Records shown
------------------------

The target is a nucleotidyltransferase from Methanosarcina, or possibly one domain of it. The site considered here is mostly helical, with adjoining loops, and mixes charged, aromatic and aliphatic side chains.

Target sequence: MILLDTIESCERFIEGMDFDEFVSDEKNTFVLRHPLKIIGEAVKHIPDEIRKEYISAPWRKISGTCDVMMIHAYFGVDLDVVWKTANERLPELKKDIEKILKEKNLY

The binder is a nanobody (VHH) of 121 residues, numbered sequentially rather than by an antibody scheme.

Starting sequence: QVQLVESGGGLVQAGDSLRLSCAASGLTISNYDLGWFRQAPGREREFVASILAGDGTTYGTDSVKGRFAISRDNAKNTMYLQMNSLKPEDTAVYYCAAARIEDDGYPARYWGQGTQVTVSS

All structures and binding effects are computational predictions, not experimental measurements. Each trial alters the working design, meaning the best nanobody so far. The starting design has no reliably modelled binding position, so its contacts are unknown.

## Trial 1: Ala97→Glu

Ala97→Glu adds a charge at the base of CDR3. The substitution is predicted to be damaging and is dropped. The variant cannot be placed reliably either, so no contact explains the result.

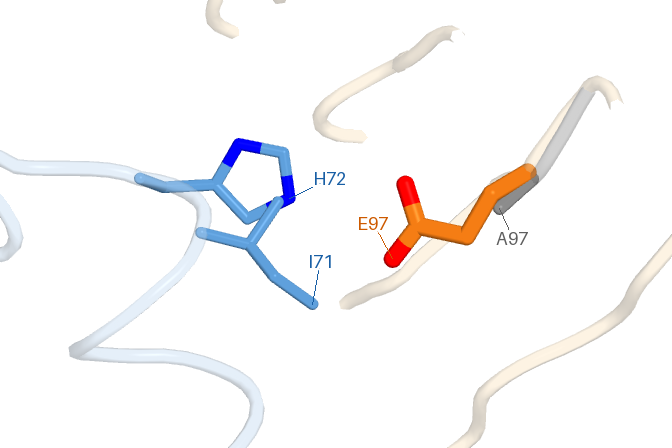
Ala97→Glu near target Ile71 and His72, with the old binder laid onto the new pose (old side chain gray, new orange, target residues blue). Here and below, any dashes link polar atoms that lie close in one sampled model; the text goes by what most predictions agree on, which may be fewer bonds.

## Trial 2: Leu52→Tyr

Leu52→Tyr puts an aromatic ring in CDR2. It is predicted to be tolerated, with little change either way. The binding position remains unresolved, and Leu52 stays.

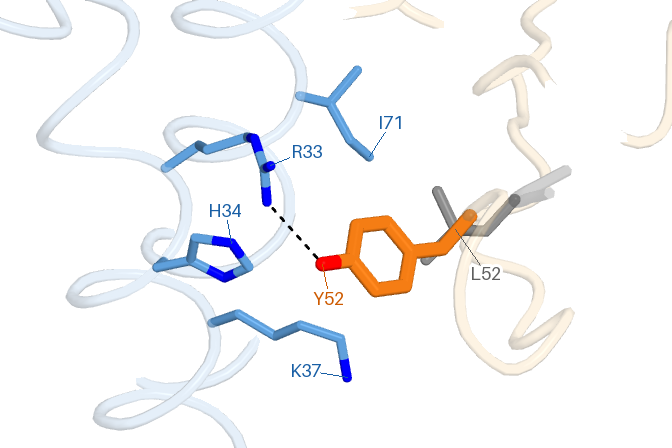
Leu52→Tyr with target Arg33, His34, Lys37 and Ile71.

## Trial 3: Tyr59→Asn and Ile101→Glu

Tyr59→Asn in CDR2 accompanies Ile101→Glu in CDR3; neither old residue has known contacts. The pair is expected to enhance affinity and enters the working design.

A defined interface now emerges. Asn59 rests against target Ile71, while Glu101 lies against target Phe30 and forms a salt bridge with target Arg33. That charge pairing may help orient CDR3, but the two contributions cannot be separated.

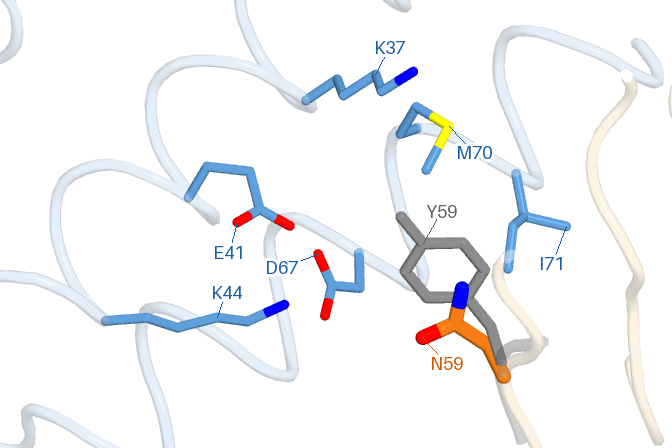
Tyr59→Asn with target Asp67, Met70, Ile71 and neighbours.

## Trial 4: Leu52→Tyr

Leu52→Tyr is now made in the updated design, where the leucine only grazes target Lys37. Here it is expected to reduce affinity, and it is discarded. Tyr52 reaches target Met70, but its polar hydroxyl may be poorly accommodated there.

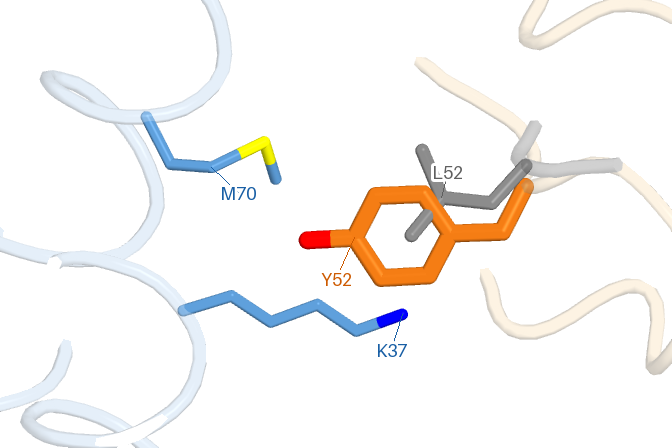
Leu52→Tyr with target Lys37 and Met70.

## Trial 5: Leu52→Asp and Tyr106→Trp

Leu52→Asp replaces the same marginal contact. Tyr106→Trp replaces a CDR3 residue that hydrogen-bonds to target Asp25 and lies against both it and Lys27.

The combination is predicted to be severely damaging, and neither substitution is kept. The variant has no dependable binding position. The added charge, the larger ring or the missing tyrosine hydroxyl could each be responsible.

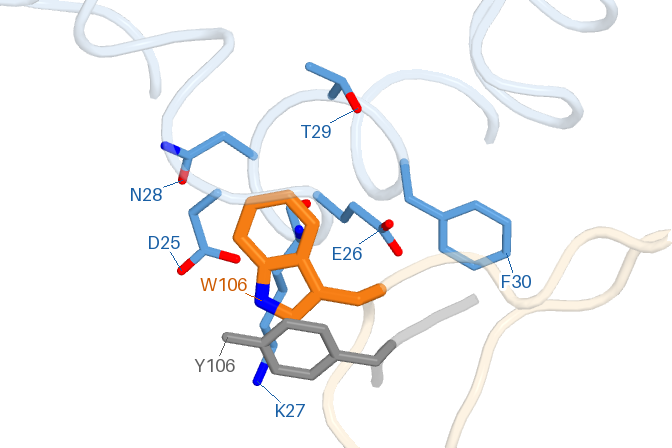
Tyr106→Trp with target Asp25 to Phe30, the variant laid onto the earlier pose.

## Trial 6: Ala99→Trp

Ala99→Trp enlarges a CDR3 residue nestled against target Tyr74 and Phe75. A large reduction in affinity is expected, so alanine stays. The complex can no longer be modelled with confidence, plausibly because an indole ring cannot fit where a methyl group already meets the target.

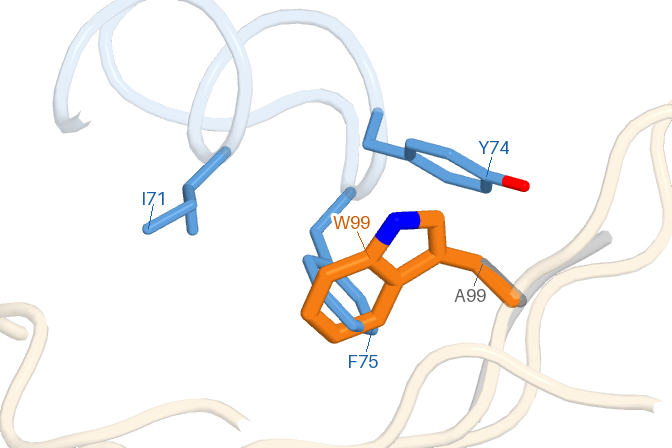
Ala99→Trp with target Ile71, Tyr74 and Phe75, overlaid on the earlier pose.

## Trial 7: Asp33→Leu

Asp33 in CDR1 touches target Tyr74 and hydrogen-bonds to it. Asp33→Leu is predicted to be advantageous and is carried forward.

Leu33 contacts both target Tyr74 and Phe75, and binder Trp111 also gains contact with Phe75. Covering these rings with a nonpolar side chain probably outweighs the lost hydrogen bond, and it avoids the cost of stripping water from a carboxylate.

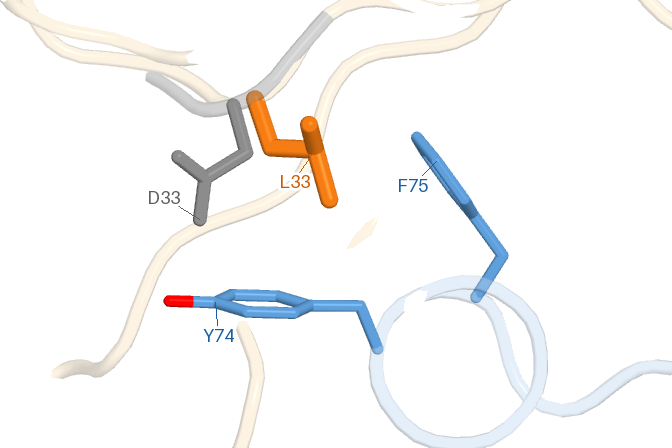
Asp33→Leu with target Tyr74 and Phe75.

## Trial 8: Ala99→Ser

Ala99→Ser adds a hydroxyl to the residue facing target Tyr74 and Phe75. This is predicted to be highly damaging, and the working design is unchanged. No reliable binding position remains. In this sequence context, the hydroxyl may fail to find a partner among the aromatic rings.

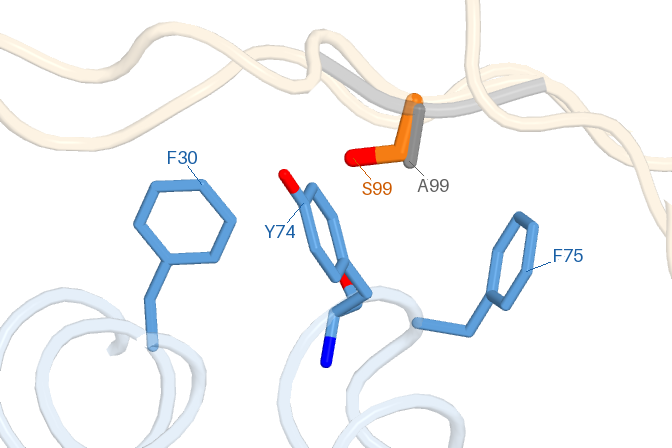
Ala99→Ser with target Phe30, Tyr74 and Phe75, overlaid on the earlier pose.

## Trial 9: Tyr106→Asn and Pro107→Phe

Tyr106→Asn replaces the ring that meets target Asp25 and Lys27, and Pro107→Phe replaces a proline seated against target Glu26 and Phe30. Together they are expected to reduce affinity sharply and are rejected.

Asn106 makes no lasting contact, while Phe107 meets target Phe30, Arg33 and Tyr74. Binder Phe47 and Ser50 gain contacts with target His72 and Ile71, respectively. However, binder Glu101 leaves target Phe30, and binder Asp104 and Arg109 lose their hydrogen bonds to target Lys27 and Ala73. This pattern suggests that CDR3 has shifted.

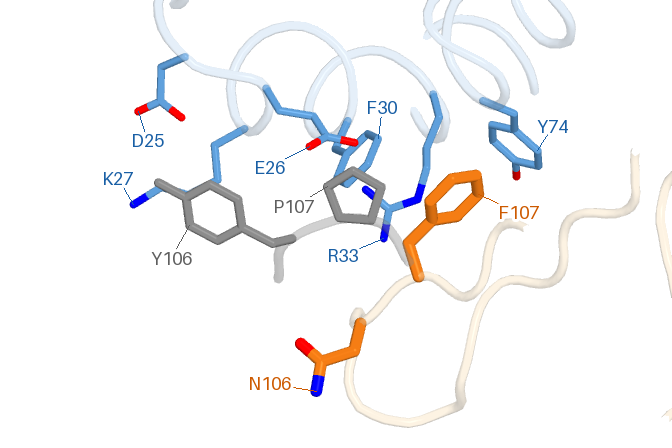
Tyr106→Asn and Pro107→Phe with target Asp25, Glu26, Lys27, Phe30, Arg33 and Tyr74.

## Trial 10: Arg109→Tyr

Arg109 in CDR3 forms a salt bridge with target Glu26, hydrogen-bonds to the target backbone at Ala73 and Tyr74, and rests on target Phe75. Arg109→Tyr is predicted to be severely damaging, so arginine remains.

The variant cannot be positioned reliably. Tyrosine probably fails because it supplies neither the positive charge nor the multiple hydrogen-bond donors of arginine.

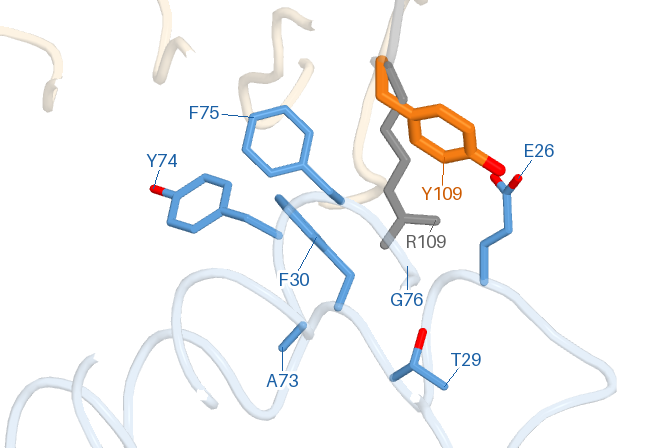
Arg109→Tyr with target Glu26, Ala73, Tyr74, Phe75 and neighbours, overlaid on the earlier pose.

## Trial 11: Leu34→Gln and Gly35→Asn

------------------------

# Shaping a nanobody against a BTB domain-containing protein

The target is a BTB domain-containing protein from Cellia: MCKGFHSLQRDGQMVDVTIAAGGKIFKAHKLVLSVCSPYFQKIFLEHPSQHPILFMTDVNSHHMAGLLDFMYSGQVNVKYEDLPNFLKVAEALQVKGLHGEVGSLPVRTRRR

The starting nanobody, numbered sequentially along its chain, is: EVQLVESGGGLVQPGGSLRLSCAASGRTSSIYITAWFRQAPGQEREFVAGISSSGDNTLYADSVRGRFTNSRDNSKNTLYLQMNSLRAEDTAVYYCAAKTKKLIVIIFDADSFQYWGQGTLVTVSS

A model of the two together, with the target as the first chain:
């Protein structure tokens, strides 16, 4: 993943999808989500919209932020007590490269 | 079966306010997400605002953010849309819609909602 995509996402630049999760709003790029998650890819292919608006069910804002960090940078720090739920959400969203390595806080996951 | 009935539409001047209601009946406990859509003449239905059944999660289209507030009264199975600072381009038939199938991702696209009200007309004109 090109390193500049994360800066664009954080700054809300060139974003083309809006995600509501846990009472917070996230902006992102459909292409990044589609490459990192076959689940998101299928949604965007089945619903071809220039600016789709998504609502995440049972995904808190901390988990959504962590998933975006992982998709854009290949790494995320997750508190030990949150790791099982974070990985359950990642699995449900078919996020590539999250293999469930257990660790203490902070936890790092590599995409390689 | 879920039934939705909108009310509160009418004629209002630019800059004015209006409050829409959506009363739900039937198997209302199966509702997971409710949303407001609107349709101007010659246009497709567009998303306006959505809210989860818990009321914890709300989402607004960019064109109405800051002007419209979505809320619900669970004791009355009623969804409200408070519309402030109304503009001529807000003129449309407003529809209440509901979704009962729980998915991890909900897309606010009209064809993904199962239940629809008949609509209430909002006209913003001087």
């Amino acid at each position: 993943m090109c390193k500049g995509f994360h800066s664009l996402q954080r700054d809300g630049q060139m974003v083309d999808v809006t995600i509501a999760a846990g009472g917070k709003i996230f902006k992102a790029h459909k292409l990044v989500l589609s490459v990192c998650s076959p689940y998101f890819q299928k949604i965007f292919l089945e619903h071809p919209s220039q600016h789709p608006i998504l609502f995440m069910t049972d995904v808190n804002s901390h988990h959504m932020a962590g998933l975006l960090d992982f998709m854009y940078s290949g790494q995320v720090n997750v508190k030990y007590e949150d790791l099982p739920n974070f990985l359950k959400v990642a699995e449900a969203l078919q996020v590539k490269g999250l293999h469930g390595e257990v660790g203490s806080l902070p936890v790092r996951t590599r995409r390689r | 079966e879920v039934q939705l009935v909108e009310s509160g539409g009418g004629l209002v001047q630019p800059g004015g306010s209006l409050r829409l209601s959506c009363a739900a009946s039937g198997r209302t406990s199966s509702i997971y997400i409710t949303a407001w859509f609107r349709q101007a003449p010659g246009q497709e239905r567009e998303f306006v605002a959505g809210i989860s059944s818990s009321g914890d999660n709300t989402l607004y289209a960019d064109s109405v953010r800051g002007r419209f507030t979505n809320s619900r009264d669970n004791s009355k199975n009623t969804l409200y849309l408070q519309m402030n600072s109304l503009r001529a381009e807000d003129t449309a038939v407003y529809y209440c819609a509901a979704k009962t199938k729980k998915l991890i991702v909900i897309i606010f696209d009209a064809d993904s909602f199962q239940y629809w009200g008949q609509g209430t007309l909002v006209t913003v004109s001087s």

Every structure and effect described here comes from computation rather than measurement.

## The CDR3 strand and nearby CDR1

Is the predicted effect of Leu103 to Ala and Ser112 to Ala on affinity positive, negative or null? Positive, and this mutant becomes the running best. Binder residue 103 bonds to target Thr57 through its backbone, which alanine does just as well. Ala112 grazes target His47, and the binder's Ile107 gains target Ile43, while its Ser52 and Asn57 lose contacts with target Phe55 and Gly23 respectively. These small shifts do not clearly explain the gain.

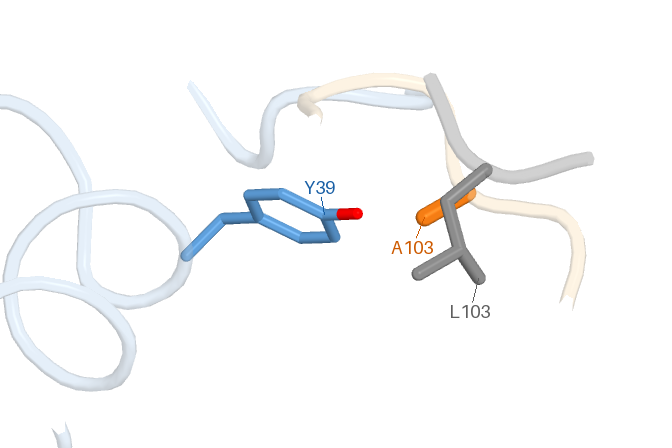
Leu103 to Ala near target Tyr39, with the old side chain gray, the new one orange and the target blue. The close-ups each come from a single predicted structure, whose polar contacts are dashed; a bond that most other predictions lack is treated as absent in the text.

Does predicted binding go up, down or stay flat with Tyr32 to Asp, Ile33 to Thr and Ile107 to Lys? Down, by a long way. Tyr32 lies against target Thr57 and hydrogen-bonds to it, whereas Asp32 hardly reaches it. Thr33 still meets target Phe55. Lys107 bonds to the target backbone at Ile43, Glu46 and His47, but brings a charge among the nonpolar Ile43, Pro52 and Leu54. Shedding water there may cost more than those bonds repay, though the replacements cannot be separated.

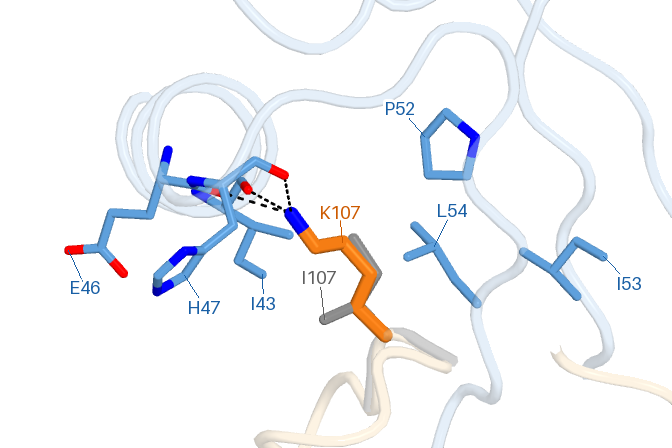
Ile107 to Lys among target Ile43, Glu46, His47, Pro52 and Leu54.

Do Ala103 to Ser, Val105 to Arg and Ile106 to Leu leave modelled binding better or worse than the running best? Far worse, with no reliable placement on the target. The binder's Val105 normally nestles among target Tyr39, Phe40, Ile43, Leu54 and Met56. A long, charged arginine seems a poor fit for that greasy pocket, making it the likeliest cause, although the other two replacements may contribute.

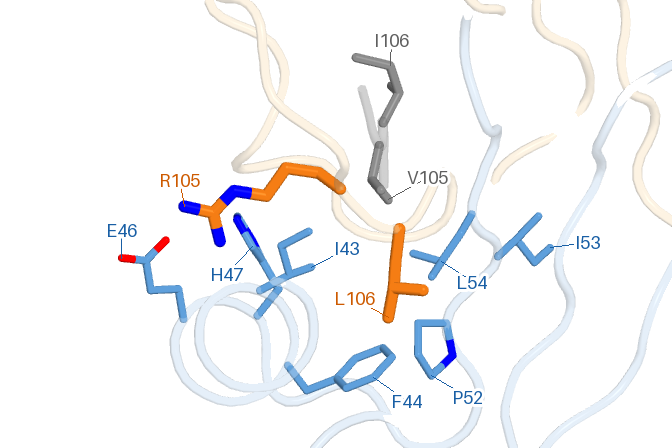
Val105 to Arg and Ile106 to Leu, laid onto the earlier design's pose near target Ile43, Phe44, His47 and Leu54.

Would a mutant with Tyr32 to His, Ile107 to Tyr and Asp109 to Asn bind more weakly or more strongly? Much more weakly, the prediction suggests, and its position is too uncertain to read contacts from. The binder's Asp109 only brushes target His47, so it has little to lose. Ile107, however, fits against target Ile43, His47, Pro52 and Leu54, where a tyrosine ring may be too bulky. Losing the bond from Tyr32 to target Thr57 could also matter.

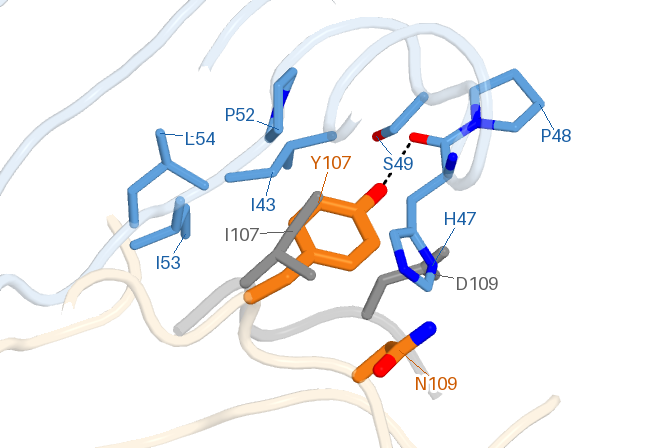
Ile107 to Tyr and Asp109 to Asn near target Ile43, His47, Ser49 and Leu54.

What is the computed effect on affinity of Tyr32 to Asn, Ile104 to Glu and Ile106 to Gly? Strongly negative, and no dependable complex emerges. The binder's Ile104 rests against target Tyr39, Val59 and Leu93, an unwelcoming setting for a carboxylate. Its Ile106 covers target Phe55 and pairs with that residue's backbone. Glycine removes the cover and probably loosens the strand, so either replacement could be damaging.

------------------------

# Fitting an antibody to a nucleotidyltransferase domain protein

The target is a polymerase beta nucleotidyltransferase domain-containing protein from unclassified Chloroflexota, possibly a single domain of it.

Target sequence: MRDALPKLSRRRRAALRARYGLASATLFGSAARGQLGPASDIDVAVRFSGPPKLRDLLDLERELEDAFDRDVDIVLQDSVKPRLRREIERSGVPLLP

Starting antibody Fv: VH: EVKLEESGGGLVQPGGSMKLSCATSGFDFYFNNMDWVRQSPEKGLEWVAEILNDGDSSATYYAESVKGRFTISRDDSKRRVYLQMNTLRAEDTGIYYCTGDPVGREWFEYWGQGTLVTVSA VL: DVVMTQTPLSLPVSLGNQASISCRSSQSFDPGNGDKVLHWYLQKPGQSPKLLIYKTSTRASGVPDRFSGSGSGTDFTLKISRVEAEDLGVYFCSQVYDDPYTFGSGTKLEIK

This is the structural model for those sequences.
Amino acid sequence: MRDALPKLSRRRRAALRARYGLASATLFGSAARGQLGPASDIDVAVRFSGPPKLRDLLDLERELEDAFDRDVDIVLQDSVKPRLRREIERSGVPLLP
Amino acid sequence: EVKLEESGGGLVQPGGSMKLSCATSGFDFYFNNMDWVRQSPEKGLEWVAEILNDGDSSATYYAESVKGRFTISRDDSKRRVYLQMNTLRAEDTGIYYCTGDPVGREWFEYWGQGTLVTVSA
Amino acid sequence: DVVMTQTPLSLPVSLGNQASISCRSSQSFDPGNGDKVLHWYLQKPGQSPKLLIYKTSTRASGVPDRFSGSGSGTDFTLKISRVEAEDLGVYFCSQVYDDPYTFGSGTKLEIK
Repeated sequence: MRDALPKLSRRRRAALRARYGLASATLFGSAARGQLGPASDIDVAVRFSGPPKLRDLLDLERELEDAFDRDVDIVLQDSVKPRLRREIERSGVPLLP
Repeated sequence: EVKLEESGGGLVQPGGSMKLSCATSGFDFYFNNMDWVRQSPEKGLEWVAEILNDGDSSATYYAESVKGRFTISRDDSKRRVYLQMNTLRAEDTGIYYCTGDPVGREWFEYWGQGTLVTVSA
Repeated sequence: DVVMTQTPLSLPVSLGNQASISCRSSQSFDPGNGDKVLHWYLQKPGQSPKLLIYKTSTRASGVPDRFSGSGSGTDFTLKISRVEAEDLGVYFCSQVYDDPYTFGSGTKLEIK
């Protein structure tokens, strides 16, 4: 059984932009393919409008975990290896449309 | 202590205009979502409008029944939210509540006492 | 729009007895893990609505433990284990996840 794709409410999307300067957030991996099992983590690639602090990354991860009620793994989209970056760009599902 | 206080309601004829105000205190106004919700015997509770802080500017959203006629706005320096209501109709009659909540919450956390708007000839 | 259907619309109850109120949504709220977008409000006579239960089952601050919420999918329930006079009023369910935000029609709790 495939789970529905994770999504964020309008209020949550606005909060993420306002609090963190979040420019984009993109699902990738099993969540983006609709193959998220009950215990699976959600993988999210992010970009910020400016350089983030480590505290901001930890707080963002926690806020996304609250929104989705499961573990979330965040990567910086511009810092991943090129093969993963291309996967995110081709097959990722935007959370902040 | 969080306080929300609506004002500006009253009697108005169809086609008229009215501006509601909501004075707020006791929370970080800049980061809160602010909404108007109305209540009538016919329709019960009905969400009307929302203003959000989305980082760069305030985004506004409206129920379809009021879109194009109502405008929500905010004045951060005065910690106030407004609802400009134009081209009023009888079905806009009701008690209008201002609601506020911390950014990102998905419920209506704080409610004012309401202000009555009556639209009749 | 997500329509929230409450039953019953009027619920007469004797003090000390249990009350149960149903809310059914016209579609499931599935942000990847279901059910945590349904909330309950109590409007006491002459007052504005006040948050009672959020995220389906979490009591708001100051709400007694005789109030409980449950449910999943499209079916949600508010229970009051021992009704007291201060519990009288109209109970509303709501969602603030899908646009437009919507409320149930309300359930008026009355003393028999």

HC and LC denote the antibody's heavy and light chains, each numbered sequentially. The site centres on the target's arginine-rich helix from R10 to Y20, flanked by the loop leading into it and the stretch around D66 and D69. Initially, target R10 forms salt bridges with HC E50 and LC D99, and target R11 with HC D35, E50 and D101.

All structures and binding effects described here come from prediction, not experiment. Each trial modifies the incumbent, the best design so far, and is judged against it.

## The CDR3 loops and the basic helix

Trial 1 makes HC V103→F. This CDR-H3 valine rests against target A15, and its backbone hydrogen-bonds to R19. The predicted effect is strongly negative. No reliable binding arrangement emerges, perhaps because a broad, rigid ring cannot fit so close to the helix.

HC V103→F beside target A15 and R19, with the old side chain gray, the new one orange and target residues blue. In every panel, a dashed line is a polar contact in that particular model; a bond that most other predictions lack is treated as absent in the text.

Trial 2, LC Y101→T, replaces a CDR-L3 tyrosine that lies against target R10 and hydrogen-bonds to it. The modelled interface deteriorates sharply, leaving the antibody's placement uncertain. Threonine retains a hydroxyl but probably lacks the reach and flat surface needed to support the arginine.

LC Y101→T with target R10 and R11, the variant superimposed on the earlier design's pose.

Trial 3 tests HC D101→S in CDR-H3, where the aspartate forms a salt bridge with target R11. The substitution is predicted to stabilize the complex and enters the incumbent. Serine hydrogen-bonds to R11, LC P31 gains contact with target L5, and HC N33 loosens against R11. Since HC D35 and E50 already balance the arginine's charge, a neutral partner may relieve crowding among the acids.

------------------------

Wherever the string "adds" is found in the listing above, copy the line that contains it.

Result for this task
Ala97→Glu adds a charge at the base of CDR3. The substitution is predicted to be damaging and is dropped. The variant cannot be placed reliably either, so no contact explains the result.
Ala99→Ser adds a hydroxyl to the residue facing target Tyr74 and Phe75. This is predicted to be highly damaging, and the working design is unchanged. No reliable binding position remains. In this sequence context, the hydroxyl may fail to find a partner among the aromatic rings.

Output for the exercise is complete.